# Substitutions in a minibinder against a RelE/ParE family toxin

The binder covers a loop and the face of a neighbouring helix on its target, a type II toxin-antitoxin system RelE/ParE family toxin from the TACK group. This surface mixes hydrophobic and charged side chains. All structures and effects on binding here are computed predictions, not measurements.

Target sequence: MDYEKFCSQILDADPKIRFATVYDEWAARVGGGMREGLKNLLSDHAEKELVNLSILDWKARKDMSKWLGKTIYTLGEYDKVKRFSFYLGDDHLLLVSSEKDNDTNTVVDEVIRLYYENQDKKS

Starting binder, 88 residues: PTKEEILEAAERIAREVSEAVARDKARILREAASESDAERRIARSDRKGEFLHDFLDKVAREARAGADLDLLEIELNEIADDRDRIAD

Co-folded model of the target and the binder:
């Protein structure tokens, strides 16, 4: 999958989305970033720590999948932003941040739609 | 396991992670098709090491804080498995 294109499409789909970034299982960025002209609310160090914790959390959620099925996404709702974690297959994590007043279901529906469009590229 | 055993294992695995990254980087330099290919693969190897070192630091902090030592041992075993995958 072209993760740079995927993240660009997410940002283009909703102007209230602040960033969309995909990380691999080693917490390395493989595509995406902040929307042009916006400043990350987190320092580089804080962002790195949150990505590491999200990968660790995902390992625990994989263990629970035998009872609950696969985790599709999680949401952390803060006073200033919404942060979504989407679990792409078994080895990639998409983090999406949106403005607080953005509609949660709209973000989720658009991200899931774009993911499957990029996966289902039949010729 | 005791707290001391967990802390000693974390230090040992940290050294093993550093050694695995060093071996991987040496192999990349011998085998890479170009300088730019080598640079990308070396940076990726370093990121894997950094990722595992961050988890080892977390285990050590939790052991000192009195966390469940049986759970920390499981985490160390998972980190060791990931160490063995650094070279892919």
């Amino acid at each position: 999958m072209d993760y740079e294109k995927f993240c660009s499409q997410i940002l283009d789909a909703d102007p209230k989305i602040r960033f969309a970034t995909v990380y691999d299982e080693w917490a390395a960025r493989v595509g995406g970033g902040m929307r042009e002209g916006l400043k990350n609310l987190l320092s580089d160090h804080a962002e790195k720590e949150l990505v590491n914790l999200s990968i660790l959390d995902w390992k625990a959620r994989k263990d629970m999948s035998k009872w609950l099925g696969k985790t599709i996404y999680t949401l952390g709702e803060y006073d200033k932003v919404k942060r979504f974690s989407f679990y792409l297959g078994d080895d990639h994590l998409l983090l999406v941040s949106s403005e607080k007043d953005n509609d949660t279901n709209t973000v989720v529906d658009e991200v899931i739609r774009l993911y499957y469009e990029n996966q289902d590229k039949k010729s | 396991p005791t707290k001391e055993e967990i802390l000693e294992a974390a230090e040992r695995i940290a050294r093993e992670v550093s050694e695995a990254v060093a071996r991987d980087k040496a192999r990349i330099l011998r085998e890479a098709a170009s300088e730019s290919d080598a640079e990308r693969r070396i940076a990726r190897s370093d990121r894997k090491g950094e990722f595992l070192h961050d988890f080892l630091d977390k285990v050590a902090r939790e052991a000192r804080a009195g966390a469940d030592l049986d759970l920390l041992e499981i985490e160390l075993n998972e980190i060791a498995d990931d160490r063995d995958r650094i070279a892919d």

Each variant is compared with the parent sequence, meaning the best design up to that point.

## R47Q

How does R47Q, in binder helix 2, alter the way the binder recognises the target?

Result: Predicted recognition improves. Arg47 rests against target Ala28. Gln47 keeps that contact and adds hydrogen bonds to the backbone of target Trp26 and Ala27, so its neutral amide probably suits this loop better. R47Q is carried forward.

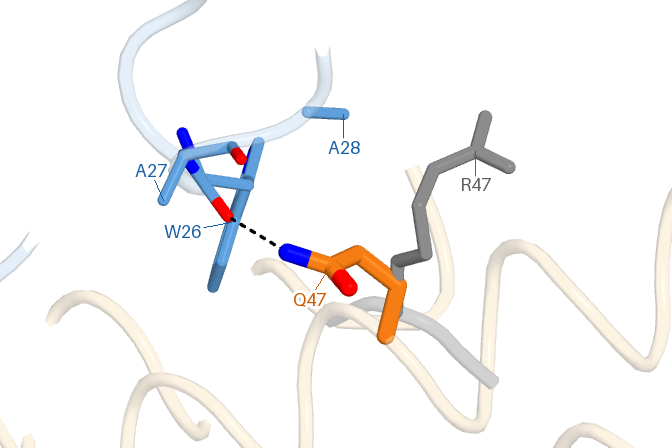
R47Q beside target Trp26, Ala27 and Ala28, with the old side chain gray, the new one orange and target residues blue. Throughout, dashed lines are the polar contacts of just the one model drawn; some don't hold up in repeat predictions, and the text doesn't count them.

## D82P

--

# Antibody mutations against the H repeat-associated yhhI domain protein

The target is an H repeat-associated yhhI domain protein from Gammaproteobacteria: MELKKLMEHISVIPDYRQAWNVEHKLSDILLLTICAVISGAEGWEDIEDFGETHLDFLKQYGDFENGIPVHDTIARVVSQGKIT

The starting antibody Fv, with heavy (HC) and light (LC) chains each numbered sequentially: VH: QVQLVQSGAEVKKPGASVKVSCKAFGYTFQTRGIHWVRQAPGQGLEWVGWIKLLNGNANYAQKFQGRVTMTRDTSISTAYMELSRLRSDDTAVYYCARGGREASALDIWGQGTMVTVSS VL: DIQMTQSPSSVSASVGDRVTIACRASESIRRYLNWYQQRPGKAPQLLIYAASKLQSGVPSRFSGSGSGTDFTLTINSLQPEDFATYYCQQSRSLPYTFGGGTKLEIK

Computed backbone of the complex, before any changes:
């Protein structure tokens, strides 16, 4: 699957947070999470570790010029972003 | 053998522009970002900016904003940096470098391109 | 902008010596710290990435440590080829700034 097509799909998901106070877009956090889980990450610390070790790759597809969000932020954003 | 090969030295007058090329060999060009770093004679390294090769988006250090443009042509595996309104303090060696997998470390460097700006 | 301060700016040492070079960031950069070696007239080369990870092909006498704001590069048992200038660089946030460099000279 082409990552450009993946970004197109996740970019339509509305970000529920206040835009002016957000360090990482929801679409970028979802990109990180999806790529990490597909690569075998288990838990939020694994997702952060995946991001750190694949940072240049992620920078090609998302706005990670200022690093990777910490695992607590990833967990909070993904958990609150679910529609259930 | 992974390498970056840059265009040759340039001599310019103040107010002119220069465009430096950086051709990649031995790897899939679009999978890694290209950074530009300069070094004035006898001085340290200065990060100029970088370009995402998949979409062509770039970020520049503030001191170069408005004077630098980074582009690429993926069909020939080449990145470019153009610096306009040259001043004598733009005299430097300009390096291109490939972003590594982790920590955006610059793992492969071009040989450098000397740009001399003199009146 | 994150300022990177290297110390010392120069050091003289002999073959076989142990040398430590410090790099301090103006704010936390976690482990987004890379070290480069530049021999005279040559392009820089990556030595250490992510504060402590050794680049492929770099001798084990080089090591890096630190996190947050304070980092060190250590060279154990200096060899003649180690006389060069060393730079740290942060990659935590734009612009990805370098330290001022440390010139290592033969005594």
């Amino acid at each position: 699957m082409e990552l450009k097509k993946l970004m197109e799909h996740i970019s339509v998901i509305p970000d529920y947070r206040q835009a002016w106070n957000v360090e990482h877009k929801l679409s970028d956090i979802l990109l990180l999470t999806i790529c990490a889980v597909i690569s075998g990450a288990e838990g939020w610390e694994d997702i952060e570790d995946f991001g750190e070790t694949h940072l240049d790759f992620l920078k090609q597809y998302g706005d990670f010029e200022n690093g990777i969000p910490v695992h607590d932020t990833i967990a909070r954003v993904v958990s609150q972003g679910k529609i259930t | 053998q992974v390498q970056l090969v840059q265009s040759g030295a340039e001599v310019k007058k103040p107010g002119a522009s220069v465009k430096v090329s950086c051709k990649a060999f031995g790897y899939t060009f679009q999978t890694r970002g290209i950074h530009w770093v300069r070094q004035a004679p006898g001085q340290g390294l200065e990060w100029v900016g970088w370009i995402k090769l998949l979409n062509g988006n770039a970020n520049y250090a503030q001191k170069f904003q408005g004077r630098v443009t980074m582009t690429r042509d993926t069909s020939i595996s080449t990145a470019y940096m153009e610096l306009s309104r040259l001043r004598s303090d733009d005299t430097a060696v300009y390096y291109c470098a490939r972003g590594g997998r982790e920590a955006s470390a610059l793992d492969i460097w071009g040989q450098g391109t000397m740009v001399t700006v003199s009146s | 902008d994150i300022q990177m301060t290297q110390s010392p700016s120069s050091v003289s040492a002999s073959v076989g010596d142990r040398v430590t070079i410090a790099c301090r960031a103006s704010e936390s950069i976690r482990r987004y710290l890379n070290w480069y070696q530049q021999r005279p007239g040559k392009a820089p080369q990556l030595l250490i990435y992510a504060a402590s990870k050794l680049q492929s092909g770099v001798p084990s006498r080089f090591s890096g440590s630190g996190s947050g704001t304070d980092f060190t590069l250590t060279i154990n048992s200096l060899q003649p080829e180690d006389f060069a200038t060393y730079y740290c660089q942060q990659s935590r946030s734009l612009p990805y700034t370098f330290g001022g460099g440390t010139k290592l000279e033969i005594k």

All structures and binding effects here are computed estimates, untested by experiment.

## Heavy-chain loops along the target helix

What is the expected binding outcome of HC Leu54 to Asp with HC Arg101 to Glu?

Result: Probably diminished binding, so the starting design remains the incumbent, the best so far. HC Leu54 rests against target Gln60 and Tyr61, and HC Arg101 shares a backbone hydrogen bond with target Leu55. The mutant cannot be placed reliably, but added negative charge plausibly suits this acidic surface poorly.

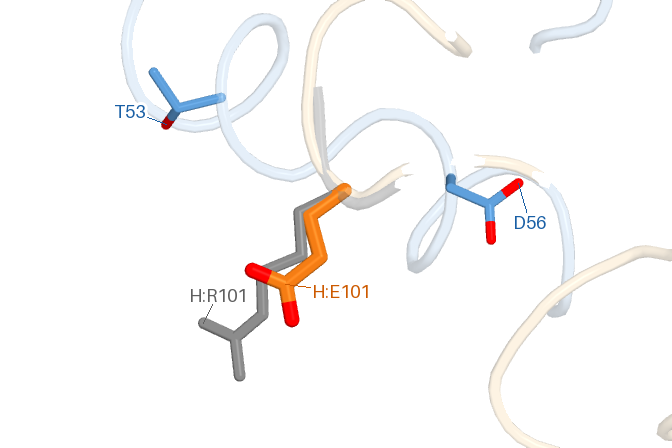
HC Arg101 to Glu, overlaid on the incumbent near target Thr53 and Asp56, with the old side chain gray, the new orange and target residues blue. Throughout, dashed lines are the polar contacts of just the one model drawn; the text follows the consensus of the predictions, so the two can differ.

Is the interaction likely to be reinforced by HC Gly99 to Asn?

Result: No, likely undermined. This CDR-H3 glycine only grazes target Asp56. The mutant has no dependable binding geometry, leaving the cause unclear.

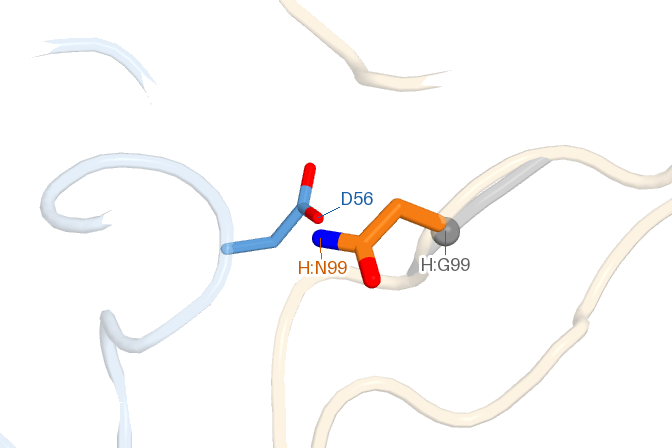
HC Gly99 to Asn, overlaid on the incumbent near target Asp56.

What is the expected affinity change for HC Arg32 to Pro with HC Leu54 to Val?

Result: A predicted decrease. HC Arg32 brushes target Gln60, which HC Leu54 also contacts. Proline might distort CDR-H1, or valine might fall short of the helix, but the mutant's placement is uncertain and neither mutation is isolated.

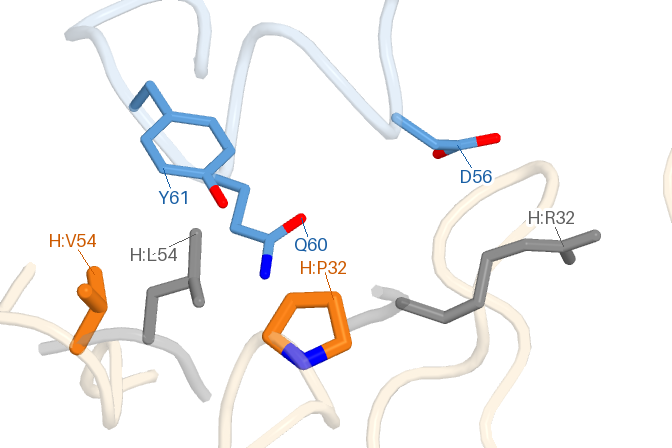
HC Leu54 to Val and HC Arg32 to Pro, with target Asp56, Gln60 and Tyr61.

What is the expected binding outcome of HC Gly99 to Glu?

== What to do ==
Word for word, restate the lines of the data above that fall between the line holding "The target is" and the line holding "Computed backbone of", inclusive, and no other lines.

== Answer space ==
The target is an H repeat-associated yhhI domain protein from Gammaproteobacteria: MELKKLMEHISVIPDYRQAWNVEHKLSDILLLTICAVISGAEGWEDIEDFGETHLDFLKQYGDFENGIPVHDTIARVVSQGKIT

The starting antibody Fv, with heavy (HC) and light (LC) chains each numbered sequentially: VH: QVQLVQSGAEVKKPGASVKVSCKAFGYTFQTRGIHWVRQAPGQGLEWVGWIKLLNGNANYAQKFQGRVTMTRDTSISTAYMELSRLRSDDTAVYYCARGGREASALDIWGQGTMVTVSS VL: DIQMTQSPSSVSASVGDRVTIACRASESIRRYLNWYQQRPGKAPQLLIYAASKLQSGVPSRFSGSGSGTDFTLTINSLQPEDFATYYCQQSRSLPYTFGGGTKLEIK

Computed backbone of the complex, before any changes:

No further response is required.